*Task item:*
The job is to find each line of the records below that includes the word "beside" and copy it.

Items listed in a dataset

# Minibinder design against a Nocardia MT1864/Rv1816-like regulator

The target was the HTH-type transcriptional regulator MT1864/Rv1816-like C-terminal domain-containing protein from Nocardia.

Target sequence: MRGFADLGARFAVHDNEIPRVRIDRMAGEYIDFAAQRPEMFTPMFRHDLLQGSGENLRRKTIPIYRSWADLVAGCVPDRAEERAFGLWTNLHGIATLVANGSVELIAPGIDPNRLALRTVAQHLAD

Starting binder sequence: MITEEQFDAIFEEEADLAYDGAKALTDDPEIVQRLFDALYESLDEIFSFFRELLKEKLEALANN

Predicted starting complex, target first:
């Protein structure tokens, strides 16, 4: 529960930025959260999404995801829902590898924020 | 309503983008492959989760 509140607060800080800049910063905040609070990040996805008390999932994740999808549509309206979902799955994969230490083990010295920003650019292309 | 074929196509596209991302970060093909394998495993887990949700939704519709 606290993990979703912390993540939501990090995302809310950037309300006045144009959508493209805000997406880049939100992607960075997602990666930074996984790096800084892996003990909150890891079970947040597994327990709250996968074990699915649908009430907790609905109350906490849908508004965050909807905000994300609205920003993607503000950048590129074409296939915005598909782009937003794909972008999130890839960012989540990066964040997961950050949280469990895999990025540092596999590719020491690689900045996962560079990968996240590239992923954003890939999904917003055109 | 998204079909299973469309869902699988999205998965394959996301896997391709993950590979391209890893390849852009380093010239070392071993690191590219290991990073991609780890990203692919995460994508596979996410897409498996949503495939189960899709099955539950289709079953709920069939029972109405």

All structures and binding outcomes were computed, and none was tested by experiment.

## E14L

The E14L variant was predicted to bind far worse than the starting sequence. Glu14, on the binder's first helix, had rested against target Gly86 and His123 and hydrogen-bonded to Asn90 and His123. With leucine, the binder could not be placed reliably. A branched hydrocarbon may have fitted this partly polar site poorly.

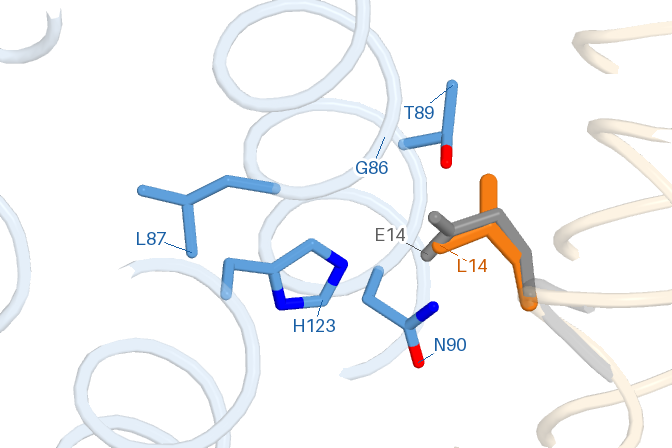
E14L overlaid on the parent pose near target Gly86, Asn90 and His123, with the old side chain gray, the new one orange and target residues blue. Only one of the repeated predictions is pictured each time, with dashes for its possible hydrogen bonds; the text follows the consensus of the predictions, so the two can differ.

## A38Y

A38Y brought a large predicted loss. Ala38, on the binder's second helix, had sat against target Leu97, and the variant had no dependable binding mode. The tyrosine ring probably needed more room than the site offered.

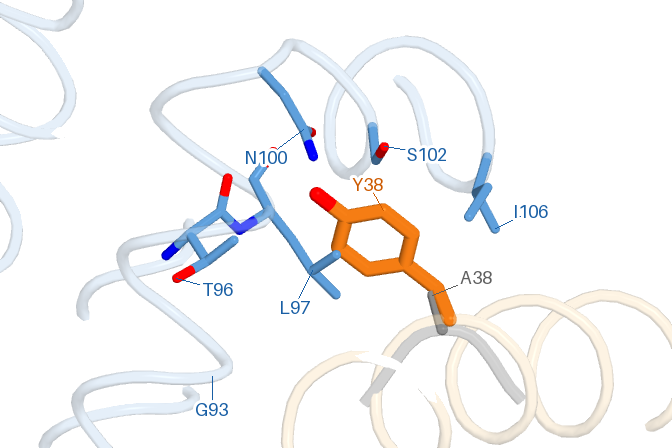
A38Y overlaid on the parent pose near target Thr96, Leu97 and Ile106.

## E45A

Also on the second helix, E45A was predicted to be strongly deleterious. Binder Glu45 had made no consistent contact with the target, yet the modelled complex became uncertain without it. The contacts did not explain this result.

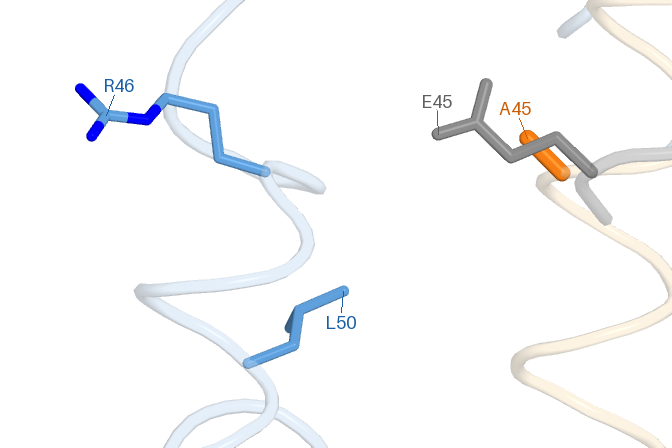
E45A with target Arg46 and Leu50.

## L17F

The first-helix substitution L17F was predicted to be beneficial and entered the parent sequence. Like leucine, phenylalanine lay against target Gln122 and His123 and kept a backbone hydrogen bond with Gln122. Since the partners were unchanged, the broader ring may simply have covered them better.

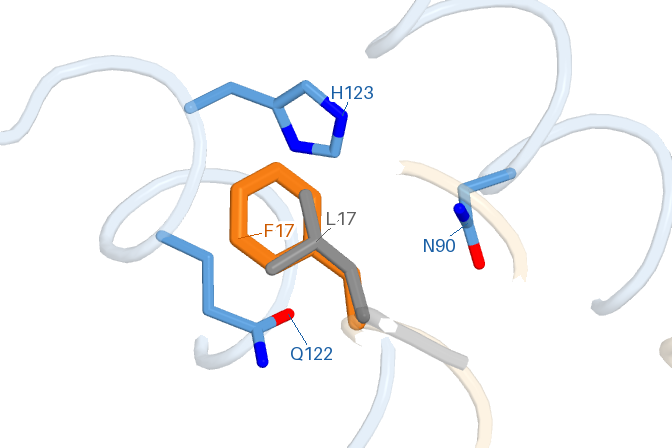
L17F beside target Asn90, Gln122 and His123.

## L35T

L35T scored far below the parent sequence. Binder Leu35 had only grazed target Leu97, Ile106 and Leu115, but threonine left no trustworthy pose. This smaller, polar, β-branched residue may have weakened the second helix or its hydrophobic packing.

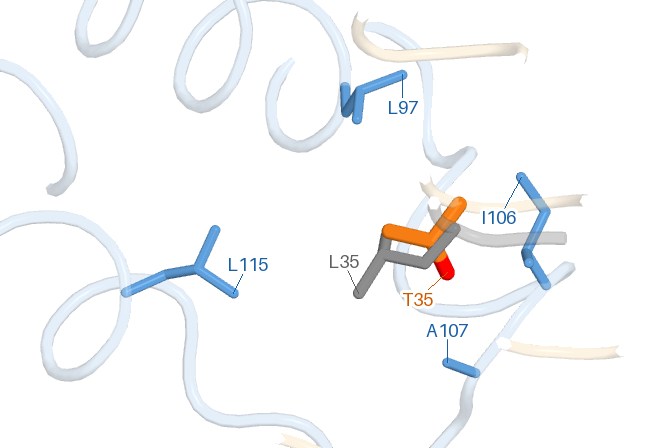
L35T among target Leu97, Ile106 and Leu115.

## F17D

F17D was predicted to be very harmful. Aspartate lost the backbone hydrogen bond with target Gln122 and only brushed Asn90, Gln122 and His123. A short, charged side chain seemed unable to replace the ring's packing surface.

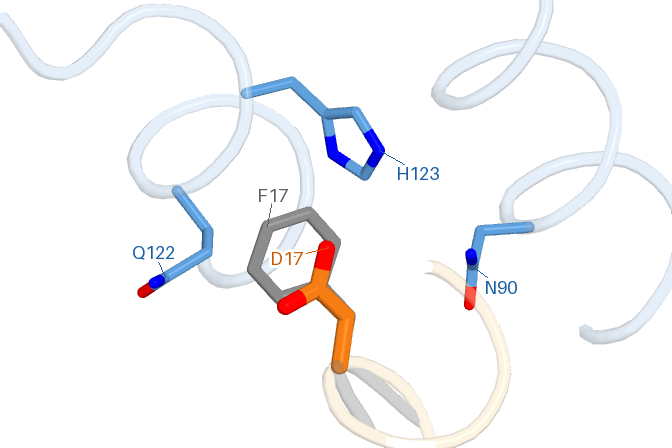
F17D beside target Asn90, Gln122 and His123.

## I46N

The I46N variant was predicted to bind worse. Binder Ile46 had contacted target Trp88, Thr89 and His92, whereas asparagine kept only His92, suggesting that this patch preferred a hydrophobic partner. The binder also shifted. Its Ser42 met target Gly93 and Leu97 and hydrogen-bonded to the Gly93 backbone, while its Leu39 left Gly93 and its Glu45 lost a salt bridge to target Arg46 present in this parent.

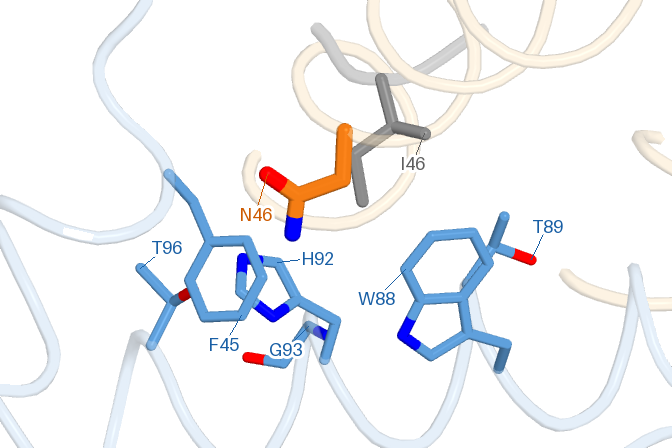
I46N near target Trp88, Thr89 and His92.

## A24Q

*Answer to the exercise:*
L17F beside target Asn90, Gln122 and His123.
F17D beside target Asn90, Gln122 and His123.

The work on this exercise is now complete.